Traffic was growing rapidly, as was the average price that advertisers were
paying for clicks. But Mr. Fox and others realized that measuring the average
cost-per-click was not good enough. Users might be clicking on more high-priced
ads and fewer lower-priced ads. That would cause the average cost-per-click to
rise, but it would say little about the health of the overall system.
So Mr. Varian and Diane Tang, principal engineer in the ads quality group,
helped devise what they call a basket of keywords. Much like the consumer price
index, a basket of goods and services that economists use to track inflation,
the measure is made up of a broad sample of keywords and is weighted to make it
statistically accurate. This internal benchmark helps Google get a clearer
picture of its performance.
As measurements improved, Mr. Fox’s team unleashed a stream of experiments meant
to optimize the ad system. They evaluated changes to things like the clickable
area and background color of ads, and the criteria for placing ads above search
results rather than beside them.
Over time, the company also looked beyond click-through rates to rank ads.
Google now takes into account the “landing page” that the ad links to, and, for
example, gives low grades to pages whose sole purpose is to show more ads. Soon,
the loading speed of a landing page will also be considered, Mr. Fox said.
These factors contribute to an ad’s “quality score.” The higher that score, the
less the advertiser has to bid to secure top billing. For example, an advertiser
who offers to pay $1 per click to attract those searching for “vacation rentals
in Colorado” may receive more prominent placement than another who bids $1.50
for the same query but has a lower quality score. An advertiser with a very low
quality score may have to bid so much for placement as to make it uneconomical.
Quality scores work as an incentive to advertisers to improve their ads, which
benefits users and, in turn, benefits Google, Mr. Fox said.
Not all advertisers like Google’s approach. Many say that despite efforts by
Google to be more transparent, they remain in the dark about what goes on inside
the company’s ad machine.
“To the extent that Google is a black box, it is not a good thing for
advertisers,” said Anil Kamath, co-founder and chief technology officer of
Efficient Frontier, which runs search ad campaigns for marketers.
Mr. Kamath said Google still offered the most effective system for search
marketers, but said many advertisers complain that the company was, in essence,
deciding who can and cannot advertise on its system.
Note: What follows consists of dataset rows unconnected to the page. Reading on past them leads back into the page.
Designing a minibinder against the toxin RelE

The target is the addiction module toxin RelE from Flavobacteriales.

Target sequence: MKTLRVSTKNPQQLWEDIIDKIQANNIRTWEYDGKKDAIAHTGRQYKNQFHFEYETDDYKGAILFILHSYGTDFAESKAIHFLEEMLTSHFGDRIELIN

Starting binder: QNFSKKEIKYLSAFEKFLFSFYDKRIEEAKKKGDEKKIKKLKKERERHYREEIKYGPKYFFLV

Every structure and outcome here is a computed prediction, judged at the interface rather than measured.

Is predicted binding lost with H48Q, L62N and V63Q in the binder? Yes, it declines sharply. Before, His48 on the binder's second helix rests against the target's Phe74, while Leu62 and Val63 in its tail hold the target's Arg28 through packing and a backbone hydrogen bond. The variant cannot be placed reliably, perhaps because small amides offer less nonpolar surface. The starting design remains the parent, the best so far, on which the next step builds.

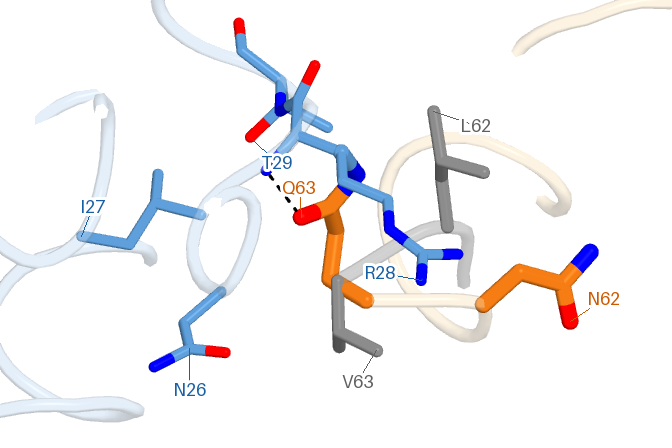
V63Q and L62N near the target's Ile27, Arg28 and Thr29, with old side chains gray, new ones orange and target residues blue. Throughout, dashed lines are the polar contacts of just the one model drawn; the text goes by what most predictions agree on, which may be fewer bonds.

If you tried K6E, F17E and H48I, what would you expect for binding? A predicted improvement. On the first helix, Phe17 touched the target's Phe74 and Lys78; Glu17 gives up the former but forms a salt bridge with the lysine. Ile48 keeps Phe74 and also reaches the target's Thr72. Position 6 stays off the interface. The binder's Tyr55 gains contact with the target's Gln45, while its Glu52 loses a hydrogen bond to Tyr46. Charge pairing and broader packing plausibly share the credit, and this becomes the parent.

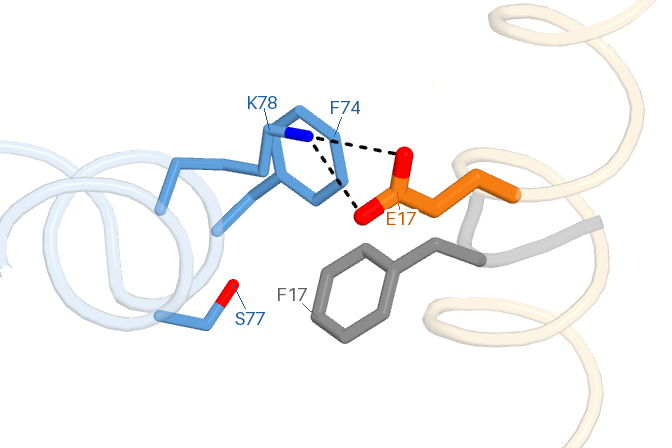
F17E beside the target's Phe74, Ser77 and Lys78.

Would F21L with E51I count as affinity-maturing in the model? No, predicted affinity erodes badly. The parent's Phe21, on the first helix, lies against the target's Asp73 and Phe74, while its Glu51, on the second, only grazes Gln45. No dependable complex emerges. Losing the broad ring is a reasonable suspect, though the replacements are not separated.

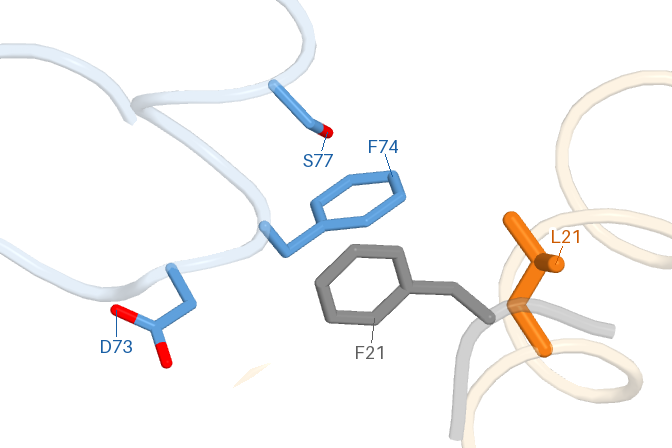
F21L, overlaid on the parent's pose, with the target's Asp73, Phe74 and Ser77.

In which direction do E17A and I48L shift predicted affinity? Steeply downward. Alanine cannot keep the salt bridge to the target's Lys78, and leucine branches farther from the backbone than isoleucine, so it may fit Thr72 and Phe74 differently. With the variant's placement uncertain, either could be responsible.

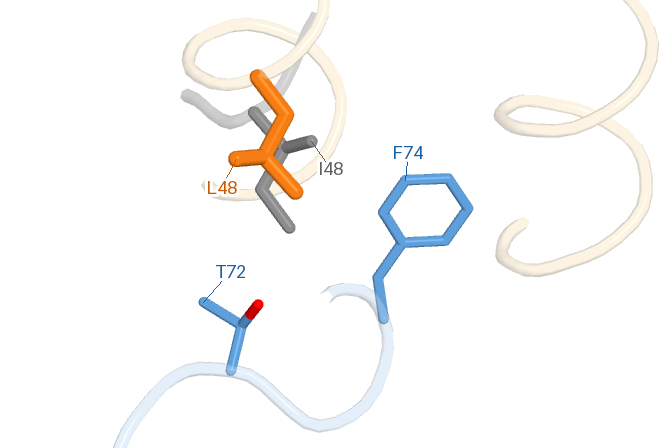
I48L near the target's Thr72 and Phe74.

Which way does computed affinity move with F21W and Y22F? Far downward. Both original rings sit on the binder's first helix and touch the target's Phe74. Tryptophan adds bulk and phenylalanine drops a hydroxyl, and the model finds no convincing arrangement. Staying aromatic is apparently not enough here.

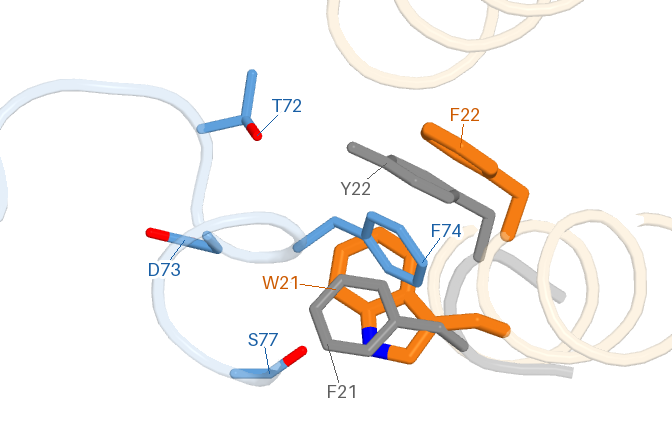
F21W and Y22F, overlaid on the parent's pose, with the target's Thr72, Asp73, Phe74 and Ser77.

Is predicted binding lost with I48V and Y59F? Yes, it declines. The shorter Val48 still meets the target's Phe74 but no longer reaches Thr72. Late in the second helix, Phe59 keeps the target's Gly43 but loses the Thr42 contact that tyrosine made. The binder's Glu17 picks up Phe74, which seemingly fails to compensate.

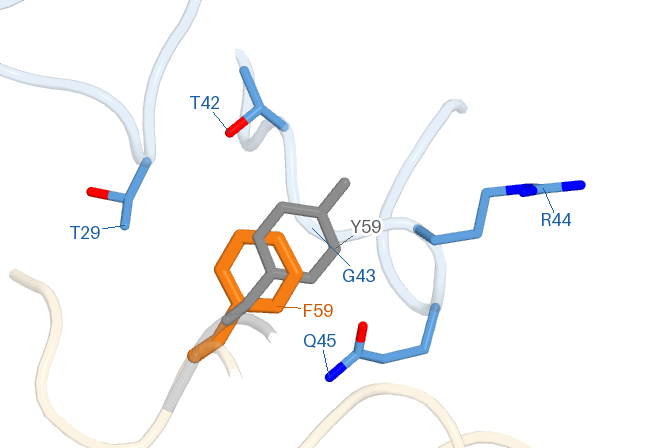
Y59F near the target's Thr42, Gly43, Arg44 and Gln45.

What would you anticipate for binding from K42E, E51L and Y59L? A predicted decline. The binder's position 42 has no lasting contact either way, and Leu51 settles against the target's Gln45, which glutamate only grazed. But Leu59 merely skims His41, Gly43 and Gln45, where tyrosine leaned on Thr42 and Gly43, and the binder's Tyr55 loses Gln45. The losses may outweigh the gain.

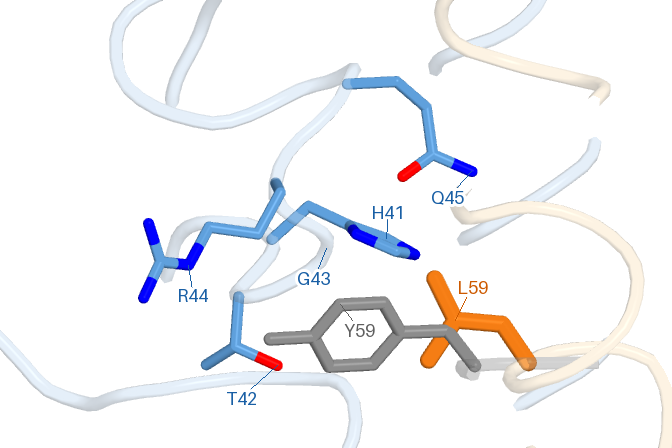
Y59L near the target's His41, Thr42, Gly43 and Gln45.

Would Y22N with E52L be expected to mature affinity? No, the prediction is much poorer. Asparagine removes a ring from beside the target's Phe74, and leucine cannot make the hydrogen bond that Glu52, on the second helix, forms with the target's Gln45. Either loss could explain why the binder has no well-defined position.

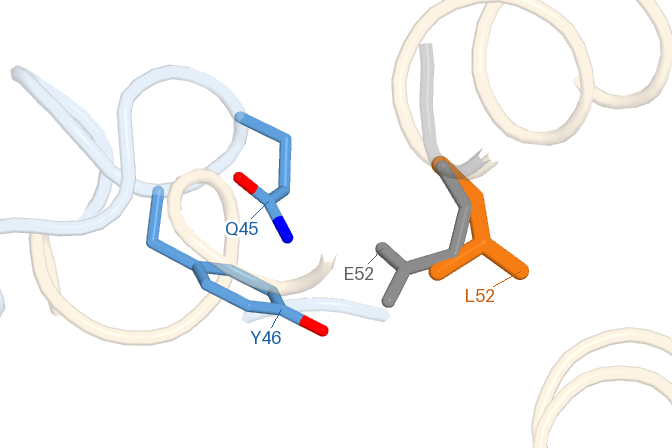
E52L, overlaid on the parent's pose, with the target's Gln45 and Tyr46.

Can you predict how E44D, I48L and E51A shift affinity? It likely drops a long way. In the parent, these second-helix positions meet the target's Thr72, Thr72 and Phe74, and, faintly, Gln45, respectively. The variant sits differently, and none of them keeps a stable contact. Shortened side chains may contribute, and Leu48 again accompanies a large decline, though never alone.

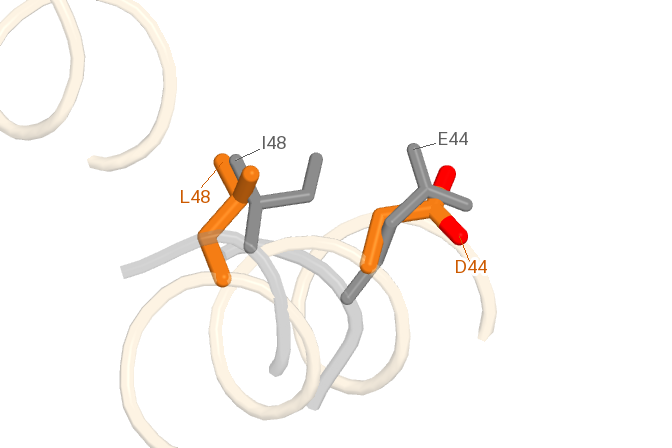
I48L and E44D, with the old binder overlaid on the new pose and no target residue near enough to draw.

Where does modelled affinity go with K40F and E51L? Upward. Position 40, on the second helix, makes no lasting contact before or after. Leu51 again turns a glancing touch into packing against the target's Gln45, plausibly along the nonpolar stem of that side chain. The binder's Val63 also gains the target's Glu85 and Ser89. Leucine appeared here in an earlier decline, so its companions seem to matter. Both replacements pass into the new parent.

By the nature of their work, Mr. Fox and other members of the Revenue Force have
a front-row seat to the sometimes peculiar relationship between world events and
Google’s business.
In mid-February, for instance, the group was taken aback when they saw the
number of searches drop unexpectedly. With their antennas keenly tuned for any
sign that the economic slowdown could be hitting Google’s business, members of
the team rushed to come up with a diagnosis. That meant poring over statistics,
calling field offices and checking data centers e to ensure none were afflicted
by bugs.
The team determined that Google had suffered from a series of unrelated minor
ailments. Mardi Gras and the Chinese New Year kept people away from their
computers, while bad weather knocked out electricity in parts of China, Mr.
Varian said.
Other events have given Google unexpected increases in traffic because they kept
people at home, like heavy rains and flooding in England last summer and a
strike in France last fall.
“Bad weather is good for Google, as long as it is not too bad,” Mr. Varian said.